È preoccupata, non sa come fare e mentre cerca una soluzione lui le afferra i capelli, la tira verso il suo sesso e glielo spinge fino in gola, la sta scopando in bocca adesso. Lei sente i conati di vomito che l’afferrano, cerca di divincolarsi ma è stretta a lui e non ci riesce. “Toccati la fica piccola cagna, cerca di fare pipì mentre ti procuri il piacere e il tuo Padrone sta per venirti in gola”.

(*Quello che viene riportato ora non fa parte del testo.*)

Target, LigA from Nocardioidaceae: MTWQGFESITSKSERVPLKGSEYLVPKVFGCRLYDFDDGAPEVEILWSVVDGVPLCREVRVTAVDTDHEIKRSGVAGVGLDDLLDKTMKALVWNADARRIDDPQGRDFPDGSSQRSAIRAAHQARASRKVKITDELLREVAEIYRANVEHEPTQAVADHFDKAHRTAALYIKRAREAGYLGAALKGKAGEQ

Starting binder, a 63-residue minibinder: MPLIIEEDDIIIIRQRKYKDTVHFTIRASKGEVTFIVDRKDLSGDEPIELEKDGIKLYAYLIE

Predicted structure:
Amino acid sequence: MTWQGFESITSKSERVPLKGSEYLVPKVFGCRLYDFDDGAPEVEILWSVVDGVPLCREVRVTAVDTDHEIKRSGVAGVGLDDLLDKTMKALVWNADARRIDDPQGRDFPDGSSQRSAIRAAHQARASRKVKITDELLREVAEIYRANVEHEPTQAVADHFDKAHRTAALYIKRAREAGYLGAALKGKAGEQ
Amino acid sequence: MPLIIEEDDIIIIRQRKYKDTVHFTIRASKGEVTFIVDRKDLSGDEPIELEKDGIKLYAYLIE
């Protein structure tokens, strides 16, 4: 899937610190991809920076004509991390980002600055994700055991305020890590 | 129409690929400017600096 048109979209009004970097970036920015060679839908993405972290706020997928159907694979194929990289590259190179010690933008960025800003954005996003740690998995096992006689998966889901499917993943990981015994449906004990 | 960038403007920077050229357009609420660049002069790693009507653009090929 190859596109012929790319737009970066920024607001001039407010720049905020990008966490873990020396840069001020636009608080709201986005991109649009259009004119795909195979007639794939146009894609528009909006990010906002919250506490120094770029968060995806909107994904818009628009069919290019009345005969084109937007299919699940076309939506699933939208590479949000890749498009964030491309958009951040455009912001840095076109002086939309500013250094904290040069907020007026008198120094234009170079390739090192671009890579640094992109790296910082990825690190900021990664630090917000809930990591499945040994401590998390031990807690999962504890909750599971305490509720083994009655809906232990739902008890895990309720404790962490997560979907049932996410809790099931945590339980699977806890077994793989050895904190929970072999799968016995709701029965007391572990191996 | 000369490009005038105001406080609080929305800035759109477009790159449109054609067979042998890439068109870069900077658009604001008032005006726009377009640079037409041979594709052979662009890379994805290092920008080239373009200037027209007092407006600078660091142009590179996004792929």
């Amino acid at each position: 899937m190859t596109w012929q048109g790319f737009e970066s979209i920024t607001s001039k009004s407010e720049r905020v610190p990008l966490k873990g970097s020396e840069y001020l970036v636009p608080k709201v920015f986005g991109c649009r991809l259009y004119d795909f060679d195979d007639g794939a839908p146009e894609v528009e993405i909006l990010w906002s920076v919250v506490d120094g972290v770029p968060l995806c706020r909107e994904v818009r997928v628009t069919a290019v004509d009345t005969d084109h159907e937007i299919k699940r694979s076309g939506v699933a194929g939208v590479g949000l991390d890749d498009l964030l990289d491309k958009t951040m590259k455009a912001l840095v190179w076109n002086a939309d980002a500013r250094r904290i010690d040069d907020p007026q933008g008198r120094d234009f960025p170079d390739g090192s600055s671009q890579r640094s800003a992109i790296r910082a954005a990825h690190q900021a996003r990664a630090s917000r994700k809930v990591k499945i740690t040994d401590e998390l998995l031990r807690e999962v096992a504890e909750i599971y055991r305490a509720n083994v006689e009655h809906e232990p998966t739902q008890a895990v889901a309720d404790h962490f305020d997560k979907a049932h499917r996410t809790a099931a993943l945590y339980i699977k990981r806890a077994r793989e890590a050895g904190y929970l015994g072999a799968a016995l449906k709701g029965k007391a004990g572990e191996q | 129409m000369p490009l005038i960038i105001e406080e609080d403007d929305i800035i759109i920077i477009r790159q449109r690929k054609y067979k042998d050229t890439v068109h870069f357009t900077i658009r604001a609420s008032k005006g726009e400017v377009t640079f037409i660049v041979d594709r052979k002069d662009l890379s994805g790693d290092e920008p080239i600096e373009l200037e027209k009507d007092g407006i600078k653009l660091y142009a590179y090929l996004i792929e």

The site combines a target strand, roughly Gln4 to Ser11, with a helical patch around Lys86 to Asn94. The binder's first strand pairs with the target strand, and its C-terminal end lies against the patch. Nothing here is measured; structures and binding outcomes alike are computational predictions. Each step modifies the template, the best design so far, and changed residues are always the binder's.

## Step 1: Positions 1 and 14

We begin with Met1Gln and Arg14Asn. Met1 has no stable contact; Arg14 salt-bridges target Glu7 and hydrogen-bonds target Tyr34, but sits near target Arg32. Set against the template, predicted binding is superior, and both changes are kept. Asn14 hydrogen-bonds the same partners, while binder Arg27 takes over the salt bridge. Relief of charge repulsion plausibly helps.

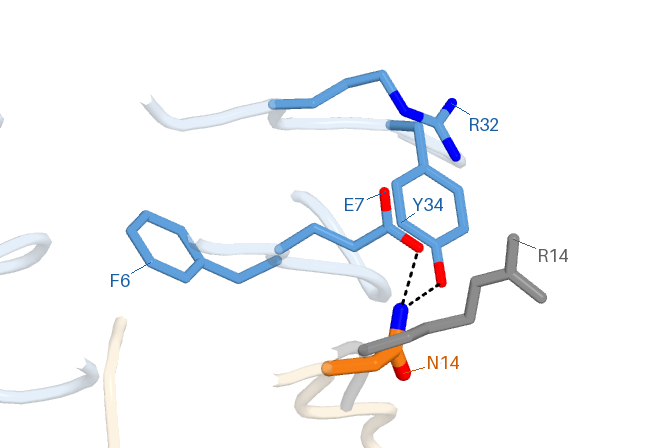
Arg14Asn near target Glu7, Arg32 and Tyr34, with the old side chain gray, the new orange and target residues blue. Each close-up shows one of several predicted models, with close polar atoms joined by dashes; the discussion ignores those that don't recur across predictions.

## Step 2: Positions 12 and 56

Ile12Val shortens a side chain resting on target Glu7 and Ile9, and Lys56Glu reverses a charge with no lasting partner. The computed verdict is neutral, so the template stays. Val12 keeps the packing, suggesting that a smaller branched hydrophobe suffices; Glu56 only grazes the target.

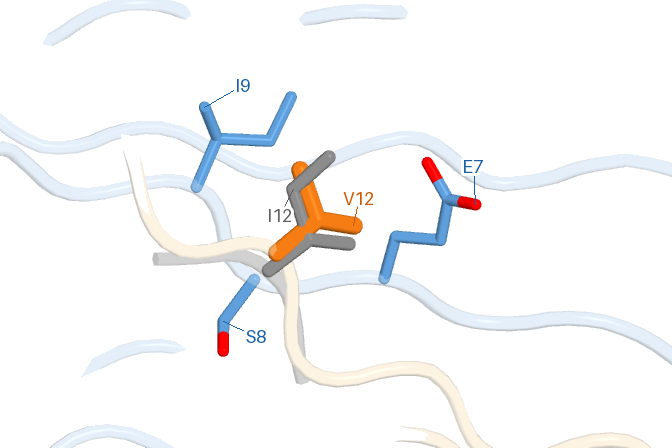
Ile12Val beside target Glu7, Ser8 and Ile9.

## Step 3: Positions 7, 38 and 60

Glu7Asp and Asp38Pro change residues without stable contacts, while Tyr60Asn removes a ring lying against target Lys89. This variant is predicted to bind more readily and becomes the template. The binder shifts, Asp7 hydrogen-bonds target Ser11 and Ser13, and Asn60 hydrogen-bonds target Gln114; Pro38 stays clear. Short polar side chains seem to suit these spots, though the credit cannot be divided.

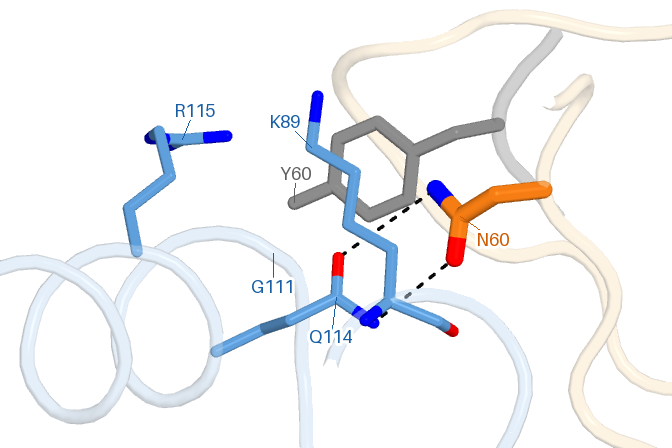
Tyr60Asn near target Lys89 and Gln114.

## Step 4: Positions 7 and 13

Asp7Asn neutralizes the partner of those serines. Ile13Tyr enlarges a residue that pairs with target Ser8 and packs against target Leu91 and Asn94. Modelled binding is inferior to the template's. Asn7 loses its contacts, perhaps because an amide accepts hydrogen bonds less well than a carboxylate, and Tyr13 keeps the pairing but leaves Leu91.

Comincia a toccarsi. Il fatto di sentirsi così degradata in un bagno pubblico, con uomini che sicuramente immaginano cosa le sta succedendo, la consapevolezza di essere un oggetto, amato e desiderato ma pur sempre un oggetto, le fa esplodere lampi nel cervello; prova piacere allo stato puro, dimentica tutto e tutti, sente solo quel cazzo che le sta violando la bocca e il piacere che si sta donando con le proprie mani, ecco all’improvviso l’orgasmo, mentre la pipì comincia ad uscire dalla sua fica spalancata sulla tazza... prima delle goccioline e poi come una fontanella … nello stesso momento sente il piacere del suo Padrone scoppiarle nella gola …Un momento bellissimo per lei, ha soddisfatto in pieno le aspettative del suo Padrone, lo sa bene ma non può impedirsi di guardarlo negli occhi e di implorarlo silenziosamente di dirle qualcosa … di dirle se è stata abbastanza brava, se è riuscita ad essere come lui voleva.
“Sei fantastica cucciola, non avevo dubbi, non ne avevo mai avuti. Tu sei la mia schiavetta adorata. Alzati adesso, torniamo a vedere il resto dell’opera”.
Sa che adesso deve superare l’ultima prova. Uscire da quel bagno in disordine, accaldata, violata, fustigata e umiliata ma immensamente felice e passare davanti a tutte quelle persone che la guarderanno con compassione o forse con invidia; invidia perché quello che lei ha provato in quei momenti, quelle emozioni così intense e forti, così totali forse loro non le proveranno mai chiusi nei loro falsi moralismi e nei loro pregiudizi. Lei no, lei ha superato quella barriera tempo fa e adesso può passare a testa alta, fiera ed orgogliosa di avere il sedere segnato dai colpi del suo Padrone, perché quello è il segno che la distingue, perché quello è il segno che afferma che lei ha scelto … ed ha scelto di andare oltre!